*What the exercise asks*.
Copy all lines in the data that contain the string "backbone".

Stored data entries
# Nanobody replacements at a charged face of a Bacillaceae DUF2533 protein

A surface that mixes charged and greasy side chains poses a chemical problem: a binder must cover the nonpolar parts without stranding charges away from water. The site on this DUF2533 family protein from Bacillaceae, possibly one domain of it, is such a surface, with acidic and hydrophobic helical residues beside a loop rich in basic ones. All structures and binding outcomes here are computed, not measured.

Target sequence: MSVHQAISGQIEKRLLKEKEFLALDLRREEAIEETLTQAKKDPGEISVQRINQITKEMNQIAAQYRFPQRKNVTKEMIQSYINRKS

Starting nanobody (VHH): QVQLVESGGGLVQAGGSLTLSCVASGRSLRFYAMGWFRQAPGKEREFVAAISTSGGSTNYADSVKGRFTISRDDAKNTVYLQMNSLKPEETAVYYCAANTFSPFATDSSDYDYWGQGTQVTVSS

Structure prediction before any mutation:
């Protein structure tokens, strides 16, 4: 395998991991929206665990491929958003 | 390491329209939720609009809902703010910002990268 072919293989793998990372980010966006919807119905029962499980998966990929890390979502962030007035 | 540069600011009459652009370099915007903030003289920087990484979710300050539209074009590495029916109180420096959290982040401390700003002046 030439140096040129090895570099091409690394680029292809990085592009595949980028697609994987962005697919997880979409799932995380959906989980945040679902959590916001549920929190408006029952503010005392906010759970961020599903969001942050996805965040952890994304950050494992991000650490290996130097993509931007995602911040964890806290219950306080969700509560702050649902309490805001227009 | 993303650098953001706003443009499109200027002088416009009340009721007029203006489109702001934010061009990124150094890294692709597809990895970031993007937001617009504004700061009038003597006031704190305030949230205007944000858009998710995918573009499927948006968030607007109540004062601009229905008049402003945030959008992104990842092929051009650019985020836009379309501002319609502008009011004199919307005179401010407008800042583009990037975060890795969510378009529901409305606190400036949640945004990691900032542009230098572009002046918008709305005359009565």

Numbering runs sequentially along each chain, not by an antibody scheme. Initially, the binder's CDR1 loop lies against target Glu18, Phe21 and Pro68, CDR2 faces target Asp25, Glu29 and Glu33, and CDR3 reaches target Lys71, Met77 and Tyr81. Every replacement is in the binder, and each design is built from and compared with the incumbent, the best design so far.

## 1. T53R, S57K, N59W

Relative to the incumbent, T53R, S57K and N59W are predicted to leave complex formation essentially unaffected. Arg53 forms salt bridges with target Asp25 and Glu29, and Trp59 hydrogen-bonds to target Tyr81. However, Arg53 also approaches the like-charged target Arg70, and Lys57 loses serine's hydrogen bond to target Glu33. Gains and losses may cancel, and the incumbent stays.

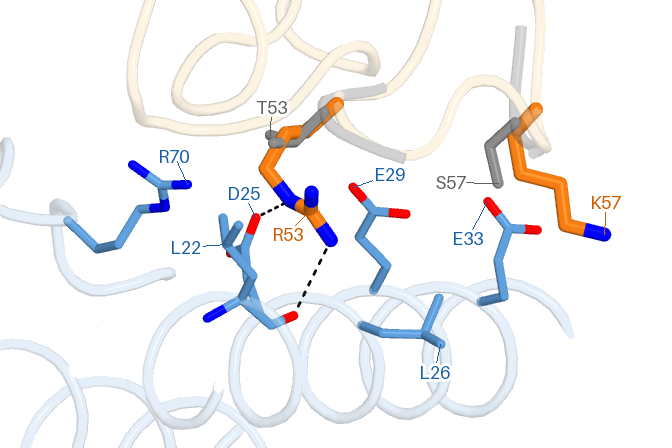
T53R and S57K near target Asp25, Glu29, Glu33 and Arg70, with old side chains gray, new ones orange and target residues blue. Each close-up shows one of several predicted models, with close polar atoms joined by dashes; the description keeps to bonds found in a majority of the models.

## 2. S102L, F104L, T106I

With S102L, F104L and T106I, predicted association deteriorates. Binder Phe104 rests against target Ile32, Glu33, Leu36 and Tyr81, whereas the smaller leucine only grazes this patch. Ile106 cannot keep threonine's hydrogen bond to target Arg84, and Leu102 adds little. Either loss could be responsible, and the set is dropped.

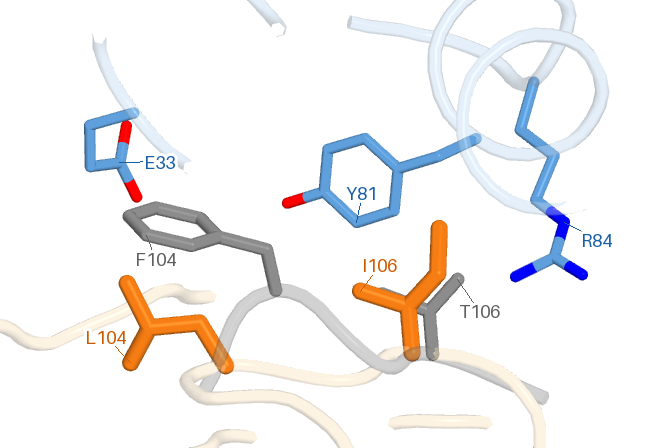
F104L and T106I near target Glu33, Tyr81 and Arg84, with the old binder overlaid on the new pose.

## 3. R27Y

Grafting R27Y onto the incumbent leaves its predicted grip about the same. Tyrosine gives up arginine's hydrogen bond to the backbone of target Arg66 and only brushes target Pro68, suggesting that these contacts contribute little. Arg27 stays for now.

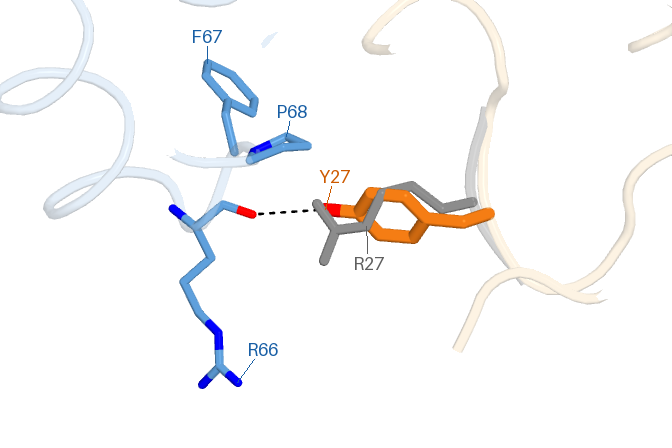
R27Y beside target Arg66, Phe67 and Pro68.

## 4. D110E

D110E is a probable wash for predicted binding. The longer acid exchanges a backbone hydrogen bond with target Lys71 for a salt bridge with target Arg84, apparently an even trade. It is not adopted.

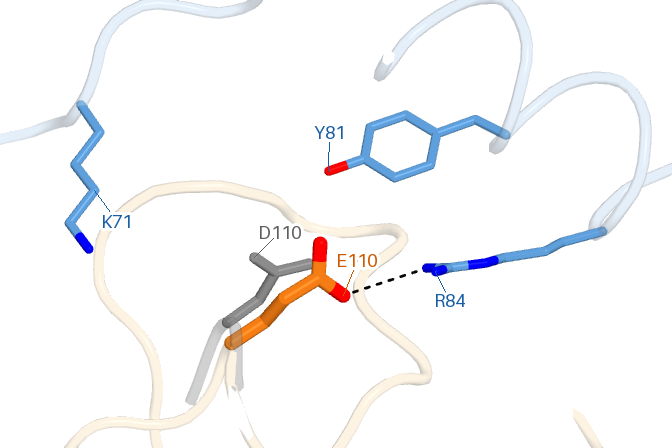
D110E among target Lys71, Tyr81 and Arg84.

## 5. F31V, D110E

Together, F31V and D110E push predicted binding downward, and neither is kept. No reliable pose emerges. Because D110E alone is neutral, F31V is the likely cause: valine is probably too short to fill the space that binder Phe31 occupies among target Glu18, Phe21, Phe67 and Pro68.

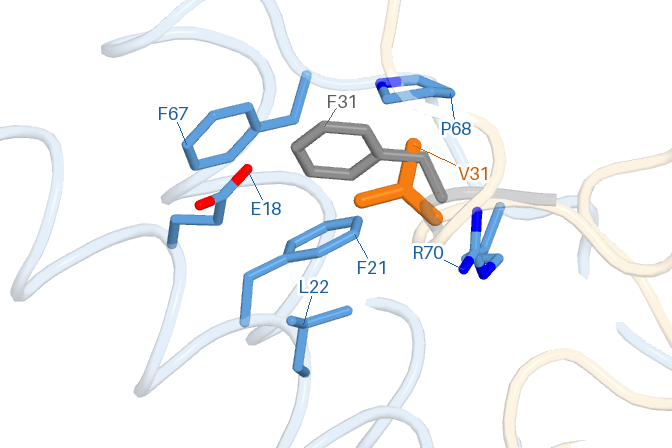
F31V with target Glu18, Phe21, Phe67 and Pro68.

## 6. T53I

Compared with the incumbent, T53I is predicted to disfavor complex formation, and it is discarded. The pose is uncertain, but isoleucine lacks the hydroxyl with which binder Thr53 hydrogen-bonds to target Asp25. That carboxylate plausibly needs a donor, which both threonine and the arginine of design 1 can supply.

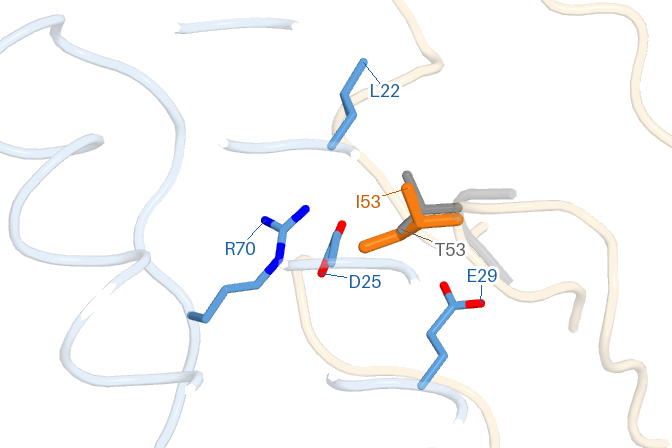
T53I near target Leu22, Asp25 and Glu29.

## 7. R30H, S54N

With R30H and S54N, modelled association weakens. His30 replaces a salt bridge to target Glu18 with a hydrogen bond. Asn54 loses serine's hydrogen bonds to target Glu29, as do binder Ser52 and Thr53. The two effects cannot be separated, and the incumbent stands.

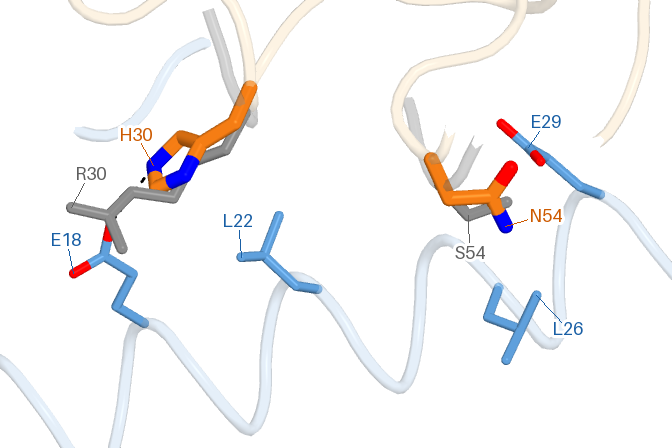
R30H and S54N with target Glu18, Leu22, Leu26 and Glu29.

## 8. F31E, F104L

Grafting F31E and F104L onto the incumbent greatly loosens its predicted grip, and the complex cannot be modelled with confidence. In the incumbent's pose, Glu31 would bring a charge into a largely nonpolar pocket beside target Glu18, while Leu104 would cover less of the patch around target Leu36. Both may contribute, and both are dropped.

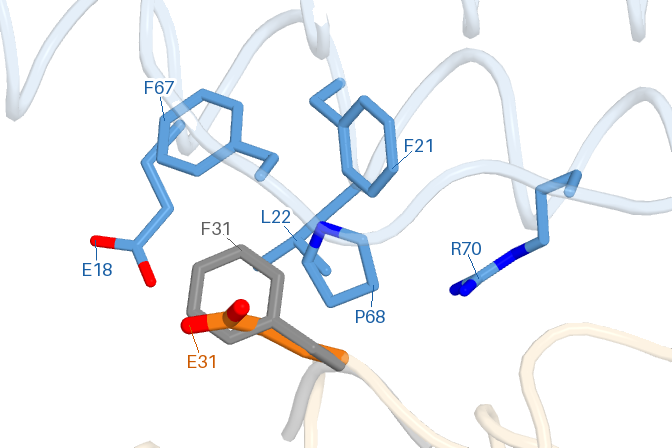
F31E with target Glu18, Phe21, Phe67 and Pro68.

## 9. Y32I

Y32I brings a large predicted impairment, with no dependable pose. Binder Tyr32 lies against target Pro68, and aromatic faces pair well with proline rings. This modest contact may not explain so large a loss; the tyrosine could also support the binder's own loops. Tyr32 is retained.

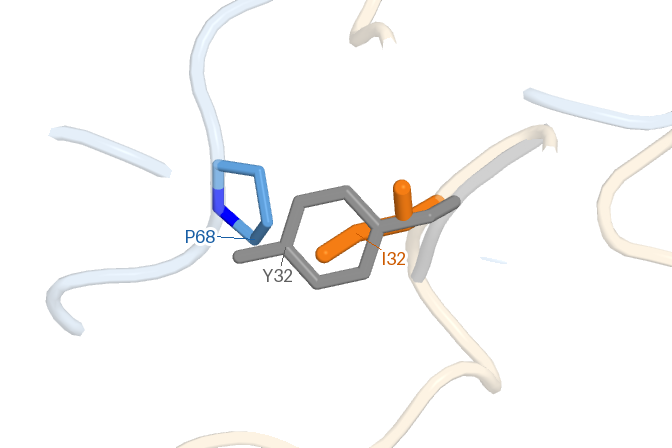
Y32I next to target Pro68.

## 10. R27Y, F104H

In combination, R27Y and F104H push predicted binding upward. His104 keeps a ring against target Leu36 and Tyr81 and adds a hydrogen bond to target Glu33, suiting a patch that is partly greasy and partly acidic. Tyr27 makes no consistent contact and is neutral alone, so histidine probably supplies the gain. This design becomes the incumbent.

*Your solution*.
Grafting R27Y onto the incumbent leaves its predicted grip about the same. Tyrosine gives up arginine's hydrogen bond to the backbone of target Arg66 and only brushes target Pro68, suggesting that these contacts contribute little. Arg27 stays for now.
D110E is a probable wash for predicted binding. The longer acid exchanges a backbone hydrogen bond with target Lys71 for a salt bridge with target Arg84, apparently an even trade. It is not adopted.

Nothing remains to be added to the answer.